### [TASK REQUIREMENTS]
How many lines below contain the word "experiment"? Give only the number.

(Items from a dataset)
- - - - -

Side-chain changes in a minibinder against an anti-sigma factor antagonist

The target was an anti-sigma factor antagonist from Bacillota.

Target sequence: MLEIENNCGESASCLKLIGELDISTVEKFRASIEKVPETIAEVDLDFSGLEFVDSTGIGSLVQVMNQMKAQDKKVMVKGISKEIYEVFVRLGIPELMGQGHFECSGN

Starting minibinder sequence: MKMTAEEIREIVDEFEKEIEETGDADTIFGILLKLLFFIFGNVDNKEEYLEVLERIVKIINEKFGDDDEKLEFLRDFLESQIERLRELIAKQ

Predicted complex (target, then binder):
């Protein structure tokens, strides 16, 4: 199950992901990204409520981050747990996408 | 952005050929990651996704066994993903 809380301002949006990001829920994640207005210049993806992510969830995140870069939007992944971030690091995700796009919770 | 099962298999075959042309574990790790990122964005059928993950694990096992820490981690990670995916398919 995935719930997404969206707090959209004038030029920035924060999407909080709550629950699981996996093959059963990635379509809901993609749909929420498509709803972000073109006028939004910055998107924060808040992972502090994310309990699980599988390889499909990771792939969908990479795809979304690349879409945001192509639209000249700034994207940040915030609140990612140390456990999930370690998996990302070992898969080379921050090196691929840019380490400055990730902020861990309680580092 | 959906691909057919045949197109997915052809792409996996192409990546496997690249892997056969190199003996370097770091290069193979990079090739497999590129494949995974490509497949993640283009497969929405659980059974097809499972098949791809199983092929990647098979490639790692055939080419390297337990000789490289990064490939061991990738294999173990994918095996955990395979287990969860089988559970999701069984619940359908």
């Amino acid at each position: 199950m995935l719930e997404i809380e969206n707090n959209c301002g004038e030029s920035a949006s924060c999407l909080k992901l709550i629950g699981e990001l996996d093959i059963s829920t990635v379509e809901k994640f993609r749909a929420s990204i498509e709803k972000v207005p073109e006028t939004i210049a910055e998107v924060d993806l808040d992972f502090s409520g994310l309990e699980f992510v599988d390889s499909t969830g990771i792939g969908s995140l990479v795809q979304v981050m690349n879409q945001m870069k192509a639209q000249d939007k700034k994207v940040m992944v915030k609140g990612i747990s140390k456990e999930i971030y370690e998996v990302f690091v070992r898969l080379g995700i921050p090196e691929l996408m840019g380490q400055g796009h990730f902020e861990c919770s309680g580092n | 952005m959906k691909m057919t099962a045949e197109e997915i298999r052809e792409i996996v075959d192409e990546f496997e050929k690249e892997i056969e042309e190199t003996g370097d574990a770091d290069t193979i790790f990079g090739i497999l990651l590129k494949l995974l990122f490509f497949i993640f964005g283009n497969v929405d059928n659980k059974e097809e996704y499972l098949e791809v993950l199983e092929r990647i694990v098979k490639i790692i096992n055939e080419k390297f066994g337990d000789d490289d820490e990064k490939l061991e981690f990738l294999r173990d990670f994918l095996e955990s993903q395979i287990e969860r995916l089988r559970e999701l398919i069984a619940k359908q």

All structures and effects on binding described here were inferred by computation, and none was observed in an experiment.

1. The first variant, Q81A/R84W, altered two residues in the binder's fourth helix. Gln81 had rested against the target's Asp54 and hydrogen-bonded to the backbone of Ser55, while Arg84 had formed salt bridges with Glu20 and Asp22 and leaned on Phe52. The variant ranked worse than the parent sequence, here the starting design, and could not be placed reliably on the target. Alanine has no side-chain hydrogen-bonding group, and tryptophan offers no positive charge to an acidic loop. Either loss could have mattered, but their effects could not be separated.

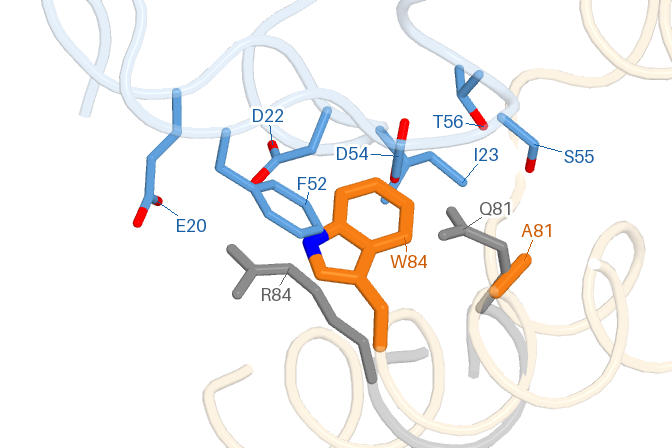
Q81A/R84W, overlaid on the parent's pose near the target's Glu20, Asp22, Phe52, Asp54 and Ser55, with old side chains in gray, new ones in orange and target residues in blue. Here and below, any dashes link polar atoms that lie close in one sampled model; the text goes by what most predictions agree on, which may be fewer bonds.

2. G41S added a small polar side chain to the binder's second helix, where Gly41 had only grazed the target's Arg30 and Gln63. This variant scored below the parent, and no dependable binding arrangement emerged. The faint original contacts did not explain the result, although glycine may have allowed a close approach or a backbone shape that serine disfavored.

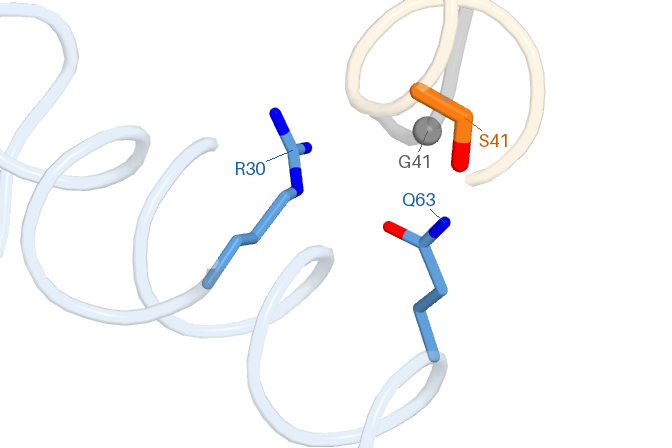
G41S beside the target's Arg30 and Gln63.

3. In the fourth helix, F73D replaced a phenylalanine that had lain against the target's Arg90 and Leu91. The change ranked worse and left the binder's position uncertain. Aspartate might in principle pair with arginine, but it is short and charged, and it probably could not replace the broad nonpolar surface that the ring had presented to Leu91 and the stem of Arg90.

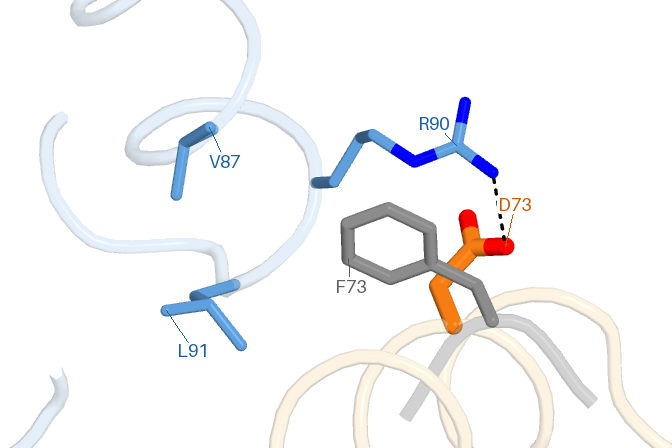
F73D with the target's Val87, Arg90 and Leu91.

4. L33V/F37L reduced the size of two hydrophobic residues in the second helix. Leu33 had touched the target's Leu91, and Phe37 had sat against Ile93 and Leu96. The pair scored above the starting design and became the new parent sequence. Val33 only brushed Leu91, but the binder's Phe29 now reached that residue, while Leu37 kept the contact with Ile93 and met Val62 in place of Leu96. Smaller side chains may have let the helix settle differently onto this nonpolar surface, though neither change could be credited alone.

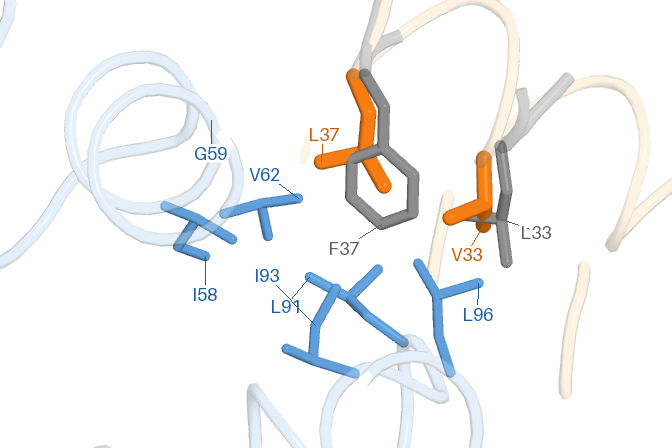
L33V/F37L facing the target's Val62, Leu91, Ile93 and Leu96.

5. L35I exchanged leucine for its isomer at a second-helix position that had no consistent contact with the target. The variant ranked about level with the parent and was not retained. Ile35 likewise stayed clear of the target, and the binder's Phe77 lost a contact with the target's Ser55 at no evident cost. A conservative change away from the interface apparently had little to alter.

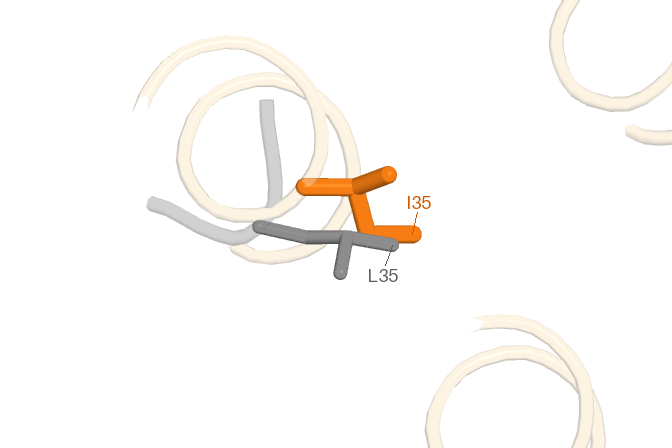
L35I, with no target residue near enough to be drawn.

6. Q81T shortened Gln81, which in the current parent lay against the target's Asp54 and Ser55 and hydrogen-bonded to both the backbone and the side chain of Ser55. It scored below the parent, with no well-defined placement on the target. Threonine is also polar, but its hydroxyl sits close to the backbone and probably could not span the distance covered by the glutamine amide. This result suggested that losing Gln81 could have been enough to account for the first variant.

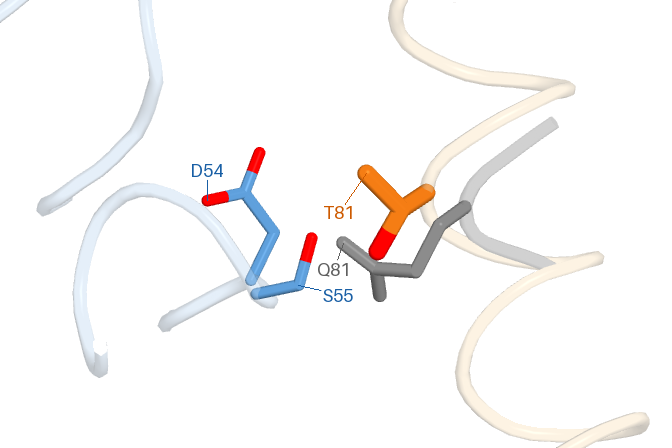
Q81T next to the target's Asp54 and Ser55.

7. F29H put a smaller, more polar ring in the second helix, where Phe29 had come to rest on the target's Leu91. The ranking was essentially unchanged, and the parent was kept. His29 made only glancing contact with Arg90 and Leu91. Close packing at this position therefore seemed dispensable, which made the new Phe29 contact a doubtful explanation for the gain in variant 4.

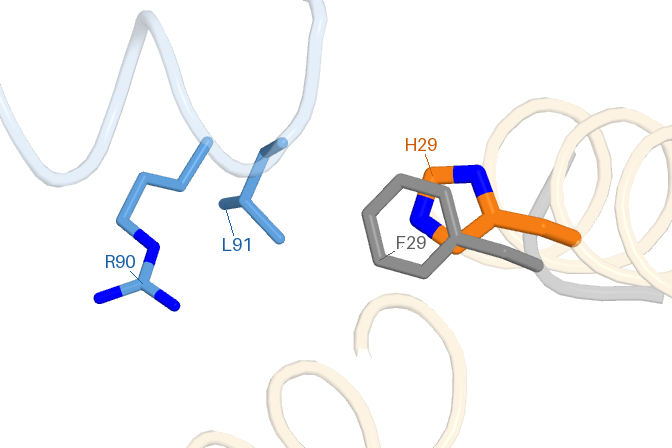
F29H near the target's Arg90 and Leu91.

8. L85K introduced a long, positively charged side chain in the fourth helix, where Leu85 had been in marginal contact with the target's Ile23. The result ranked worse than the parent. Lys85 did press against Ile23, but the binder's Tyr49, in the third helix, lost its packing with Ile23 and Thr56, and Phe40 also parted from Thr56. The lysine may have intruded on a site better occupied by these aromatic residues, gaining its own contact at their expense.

- - - - -

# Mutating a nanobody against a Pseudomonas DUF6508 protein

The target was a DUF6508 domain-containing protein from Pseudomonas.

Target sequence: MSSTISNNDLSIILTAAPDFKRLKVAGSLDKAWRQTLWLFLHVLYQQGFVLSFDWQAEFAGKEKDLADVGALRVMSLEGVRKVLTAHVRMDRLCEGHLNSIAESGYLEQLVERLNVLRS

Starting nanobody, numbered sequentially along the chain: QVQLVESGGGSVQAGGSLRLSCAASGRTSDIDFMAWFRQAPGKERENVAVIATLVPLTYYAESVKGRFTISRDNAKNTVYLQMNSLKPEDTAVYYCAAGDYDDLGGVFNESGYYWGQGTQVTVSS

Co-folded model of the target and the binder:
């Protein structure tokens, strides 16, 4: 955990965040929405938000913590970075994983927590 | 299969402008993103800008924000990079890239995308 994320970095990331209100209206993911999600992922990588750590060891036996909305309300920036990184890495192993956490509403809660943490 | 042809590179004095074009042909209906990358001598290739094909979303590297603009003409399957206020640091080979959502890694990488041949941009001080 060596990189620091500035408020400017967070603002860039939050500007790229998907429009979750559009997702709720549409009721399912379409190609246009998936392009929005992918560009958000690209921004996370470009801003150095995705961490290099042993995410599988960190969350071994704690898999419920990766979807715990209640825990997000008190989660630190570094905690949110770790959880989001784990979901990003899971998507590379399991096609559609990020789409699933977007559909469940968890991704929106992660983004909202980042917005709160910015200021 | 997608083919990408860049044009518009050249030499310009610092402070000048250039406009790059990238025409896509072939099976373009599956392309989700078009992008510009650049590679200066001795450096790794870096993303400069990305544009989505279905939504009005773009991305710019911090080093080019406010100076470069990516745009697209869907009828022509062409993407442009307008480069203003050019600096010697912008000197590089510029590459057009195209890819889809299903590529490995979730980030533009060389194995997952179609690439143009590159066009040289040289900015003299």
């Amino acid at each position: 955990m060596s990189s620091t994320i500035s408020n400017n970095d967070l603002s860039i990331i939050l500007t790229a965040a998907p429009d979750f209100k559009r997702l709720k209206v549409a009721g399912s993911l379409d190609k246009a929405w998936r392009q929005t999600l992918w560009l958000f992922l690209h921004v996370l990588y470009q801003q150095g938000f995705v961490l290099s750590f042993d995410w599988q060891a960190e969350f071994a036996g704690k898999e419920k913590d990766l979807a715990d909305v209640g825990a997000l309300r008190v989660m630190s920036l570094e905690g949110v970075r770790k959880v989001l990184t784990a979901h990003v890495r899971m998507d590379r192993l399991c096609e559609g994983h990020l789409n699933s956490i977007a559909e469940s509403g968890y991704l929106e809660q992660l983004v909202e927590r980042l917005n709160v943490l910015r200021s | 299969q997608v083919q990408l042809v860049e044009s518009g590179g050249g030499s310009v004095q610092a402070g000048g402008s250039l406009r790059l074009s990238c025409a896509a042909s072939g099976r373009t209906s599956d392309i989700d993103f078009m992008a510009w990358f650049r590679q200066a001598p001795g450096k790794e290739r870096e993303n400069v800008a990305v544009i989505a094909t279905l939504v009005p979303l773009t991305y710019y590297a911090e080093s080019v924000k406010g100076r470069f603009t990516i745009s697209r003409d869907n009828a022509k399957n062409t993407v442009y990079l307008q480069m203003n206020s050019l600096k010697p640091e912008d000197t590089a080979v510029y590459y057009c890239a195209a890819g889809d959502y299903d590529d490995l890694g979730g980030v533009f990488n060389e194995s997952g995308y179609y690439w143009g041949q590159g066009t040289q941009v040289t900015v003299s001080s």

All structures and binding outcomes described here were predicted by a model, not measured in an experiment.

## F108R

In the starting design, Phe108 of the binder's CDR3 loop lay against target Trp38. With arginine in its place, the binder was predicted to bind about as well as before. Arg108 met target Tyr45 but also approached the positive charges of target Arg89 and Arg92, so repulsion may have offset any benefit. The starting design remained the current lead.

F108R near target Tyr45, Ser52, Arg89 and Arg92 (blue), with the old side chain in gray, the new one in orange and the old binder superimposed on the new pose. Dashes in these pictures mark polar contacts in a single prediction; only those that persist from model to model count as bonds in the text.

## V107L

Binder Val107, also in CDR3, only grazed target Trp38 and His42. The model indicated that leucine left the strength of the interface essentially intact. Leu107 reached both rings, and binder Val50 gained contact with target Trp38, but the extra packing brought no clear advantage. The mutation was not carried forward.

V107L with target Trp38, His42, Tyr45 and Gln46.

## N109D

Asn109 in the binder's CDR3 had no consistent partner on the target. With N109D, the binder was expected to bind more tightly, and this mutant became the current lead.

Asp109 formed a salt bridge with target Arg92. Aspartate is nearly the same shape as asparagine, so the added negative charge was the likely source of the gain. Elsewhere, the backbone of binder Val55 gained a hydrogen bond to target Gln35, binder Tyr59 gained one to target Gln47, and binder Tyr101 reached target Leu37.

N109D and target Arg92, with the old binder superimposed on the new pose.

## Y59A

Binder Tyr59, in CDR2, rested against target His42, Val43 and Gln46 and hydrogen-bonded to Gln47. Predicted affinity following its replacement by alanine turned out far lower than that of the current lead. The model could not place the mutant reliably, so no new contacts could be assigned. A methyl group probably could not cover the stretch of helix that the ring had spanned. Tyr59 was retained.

- - - - -

### [COMPLETED TASK]
2